▶ **EXERCISE GOAL**
Please keep to the lines below from the one with "Colleague: No, it" through the one with "E26H near target Phe26, Asn45 and Arg63.", and restate them word for word, ends included.

** Opening RECORD EXTRACTS block **

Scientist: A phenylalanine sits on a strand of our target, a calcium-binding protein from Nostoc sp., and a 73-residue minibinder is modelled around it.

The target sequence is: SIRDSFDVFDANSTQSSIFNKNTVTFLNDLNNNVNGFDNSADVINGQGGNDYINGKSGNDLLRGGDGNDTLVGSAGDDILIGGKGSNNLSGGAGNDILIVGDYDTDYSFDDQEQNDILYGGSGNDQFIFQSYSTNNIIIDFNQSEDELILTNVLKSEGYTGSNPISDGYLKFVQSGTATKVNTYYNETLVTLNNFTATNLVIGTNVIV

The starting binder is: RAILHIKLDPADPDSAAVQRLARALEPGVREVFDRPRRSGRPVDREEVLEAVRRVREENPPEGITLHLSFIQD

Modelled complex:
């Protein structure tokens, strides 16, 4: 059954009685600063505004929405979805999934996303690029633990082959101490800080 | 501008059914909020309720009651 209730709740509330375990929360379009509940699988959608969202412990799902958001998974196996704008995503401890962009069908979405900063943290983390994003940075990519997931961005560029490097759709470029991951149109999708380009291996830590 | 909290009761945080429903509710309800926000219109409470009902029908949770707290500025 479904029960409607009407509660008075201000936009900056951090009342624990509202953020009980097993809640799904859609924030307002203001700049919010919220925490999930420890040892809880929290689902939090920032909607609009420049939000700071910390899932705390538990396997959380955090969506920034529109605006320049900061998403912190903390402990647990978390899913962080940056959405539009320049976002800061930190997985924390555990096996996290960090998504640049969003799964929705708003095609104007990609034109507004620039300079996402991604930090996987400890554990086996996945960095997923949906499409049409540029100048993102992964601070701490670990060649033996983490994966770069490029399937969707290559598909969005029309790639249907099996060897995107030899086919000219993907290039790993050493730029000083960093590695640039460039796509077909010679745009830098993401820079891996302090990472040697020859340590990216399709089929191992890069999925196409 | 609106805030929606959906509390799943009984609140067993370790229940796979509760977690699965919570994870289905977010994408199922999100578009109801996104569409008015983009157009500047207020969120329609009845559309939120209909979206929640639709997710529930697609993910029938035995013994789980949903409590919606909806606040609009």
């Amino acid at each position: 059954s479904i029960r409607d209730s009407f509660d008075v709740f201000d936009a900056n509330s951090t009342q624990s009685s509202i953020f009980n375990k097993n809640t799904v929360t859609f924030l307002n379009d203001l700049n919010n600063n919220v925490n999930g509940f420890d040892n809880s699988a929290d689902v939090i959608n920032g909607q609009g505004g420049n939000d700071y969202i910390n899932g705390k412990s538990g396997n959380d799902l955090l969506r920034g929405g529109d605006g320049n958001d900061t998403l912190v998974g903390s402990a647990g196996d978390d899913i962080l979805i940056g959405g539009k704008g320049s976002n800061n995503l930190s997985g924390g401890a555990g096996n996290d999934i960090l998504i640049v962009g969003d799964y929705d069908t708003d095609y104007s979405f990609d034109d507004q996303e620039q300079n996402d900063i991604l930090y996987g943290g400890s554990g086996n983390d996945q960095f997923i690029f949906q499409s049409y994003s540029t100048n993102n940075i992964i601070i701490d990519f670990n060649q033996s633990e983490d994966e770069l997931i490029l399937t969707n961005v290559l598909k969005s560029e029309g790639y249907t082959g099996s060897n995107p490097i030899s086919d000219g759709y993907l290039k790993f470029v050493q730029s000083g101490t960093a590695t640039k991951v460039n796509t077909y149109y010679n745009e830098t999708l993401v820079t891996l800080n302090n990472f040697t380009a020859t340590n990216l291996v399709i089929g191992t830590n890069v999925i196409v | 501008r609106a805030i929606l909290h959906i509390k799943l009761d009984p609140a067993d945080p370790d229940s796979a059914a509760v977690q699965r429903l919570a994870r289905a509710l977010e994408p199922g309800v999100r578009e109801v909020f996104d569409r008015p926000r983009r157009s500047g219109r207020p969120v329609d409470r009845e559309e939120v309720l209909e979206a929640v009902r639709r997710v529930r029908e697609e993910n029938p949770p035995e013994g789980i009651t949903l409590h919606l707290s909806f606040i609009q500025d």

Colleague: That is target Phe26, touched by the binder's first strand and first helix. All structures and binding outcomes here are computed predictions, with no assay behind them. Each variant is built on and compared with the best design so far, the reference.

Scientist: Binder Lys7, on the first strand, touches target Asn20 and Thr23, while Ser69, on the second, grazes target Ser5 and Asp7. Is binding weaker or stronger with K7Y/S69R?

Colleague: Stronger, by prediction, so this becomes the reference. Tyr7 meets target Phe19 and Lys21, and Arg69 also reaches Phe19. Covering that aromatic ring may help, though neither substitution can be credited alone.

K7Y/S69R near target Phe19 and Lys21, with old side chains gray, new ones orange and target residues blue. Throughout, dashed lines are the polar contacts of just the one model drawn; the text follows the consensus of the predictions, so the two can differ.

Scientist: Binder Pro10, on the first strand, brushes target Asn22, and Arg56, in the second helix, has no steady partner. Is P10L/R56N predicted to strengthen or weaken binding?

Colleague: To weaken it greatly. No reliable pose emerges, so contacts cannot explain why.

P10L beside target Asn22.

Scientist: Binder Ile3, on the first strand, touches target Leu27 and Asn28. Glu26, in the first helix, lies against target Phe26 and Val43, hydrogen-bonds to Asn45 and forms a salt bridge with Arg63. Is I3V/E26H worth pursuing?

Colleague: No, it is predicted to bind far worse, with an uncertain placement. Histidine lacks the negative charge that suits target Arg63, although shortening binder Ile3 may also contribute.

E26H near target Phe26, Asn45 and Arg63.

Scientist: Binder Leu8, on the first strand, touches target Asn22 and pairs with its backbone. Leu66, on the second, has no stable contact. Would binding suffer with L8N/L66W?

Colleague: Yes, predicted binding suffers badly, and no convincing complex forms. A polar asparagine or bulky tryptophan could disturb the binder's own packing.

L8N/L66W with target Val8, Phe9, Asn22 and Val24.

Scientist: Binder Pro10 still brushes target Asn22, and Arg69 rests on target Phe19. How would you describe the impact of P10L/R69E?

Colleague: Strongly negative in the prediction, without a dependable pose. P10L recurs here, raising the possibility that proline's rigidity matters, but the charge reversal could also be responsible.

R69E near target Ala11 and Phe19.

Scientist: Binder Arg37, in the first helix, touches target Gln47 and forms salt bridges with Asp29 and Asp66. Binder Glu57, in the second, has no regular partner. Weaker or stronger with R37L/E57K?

** Closing RECORD EXTRACTS block **

▶ **YOUR RESPONSE**
Colleague: No, it is predicted to bind far worse, with an uncertain placement. Histidine lacks the negative charge that suits target Arg63, although shortening binder Ile3 may also contribute.

E26H near target Phe26, Asn45 and Arg63.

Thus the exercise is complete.